Mrs Skinner: No, increase them.
Mr KNOWLES: According to the National Party policy, the Opposition would decrease them. Would the Opposition stop the increase in funds for Isolated Patients Transport and Accommodation Service [IPTAS], a $500,000 extra cash injection for people living in isolated areas for their transport needs? No, of course it would not. The Opposition is left with asking questions on behalf of the Australian Medical Association, because it has nothing to say and nothing to offer. The Leader of the National Party at least documented a policy statement at the last election. I searched for the Liberal Party policy on health. I could not find anything. But there is late news. In the anniversary statement from the Leader of the Liberal Party, the Leader of the Opposition and, of course, the Leader of the National Party, which will forever be documented as the "Maitland Statement" or the "Maitland Agreement", we have at last, 12 months into the election, the Liberal-National Party Coalition health policy. It will not take long, so I will read it; it will take only two seconds. The health policy states:
We believe everyone is entitled to expect the best health care possible when that care is needed most. Our priority must be the patients and not the process. We must support front-line health staff with adequate resources.

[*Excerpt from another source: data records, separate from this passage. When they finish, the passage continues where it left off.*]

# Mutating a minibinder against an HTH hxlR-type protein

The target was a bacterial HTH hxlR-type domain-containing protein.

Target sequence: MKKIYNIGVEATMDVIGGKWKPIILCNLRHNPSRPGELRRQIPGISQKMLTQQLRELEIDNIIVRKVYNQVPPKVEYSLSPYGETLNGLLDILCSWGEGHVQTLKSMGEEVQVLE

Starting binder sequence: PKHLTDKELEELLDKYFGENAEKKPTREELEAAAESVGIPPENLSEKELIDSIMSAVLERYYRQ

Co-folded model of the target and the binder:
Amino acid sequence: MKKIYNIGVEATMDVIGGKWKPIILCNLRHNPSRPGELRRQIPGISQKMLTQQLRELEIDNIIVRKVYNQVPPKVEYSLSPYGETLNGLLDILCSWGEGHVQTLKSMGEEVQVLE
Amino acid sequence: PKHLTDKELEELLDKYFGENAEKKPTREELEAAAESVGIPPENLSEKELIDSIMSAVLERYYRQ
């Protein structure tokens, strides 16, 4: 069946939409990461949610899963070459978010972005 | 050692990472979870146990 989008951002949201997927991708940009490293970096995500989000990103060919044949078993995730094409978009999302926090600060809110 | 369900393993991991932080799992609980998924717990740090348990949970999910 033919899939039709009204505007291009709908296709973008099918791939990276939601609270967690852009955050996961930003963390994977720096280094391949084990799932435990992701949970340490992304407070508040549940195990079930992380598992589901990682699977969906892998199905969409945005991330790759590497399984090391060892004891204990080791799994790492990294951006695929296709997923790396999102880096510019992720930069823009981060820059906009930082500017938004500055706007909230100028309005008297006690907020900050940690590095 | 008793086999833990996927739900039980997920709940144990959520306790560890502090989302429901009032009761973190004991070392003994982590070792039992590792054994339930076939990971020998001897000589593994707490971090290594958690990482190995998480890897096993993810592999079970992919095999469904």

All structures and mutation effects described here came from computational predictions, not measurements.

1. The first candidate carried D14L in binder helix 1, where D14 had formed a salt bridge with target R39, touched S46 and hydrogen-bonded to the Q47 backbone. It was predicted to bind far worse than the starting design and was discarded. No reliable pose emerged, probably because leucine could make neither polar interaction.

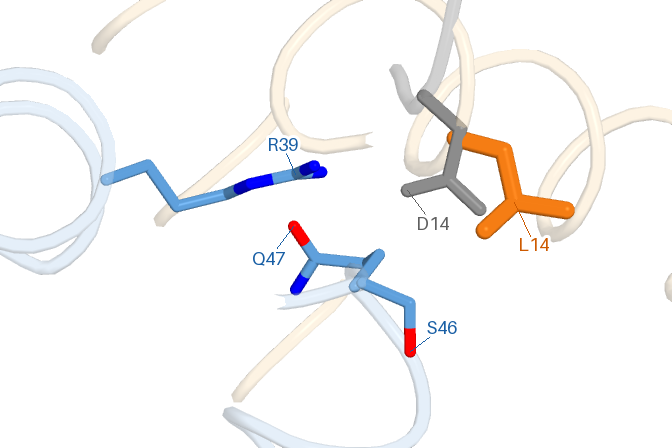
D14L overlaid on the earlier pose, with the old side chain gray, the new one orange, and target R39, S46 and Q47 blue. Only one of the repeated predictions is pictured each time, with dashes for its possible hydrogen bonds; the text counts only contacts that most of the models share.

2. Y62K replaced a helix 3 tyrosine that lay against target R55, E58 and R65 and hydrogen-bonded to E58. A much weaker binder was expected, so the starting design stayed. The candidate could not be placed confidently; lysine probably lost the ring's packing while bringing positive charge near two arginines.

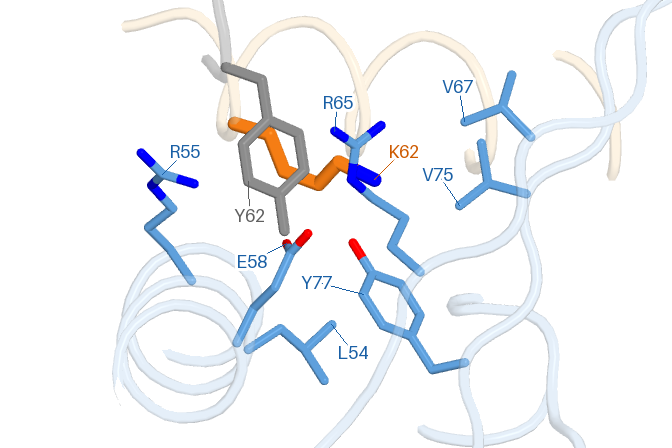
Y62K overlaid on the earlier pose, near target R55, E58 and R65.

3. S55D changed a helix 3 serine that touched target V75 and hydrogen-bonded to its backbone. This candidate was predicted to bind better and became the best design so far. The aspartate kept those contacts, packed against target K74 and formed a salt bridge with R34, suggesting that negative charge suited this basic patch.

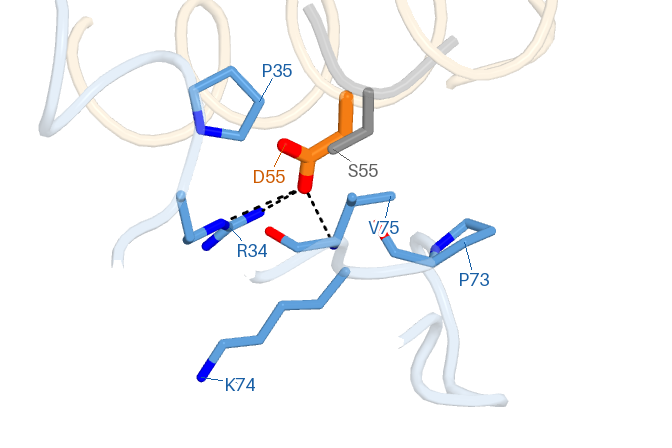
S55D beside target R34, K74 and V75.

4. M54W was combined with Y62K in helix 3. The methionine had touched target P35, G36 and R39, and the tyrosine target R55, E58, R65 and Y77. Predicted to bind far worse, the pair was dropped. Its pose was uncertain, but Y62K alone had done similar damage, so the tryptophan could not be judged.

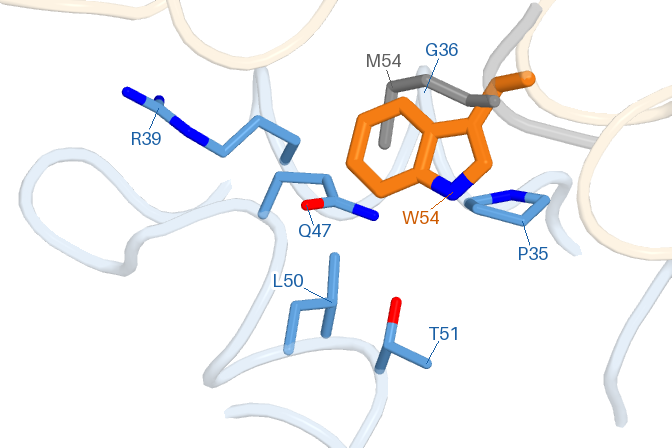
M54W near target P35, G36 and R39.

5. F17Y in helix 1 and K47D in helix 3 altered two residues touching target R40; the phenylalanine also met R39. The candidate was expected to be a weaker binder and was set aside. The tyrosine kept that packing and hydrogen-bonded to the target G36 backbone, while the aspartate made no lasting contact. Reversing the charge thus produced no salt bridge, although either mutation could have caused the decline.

That policy represents 10 months of solid work. Hundreds of testimonials about the best news for health, versus only two sentences. One has to go back a long way to find a really good effort by the Opposition at a policy. I preface my remarks by saying that I do not necessarily agree with everything that is in this document, but at least it has the semblance of a policy. It talks about restructuring needs, medical advances, productivity initiatives and the sorts of things one would expect to find in a policy document. Who do you think wrote it? Peter Collins! The only problem is that it is 10 years old. Two sentences versus the document says it all!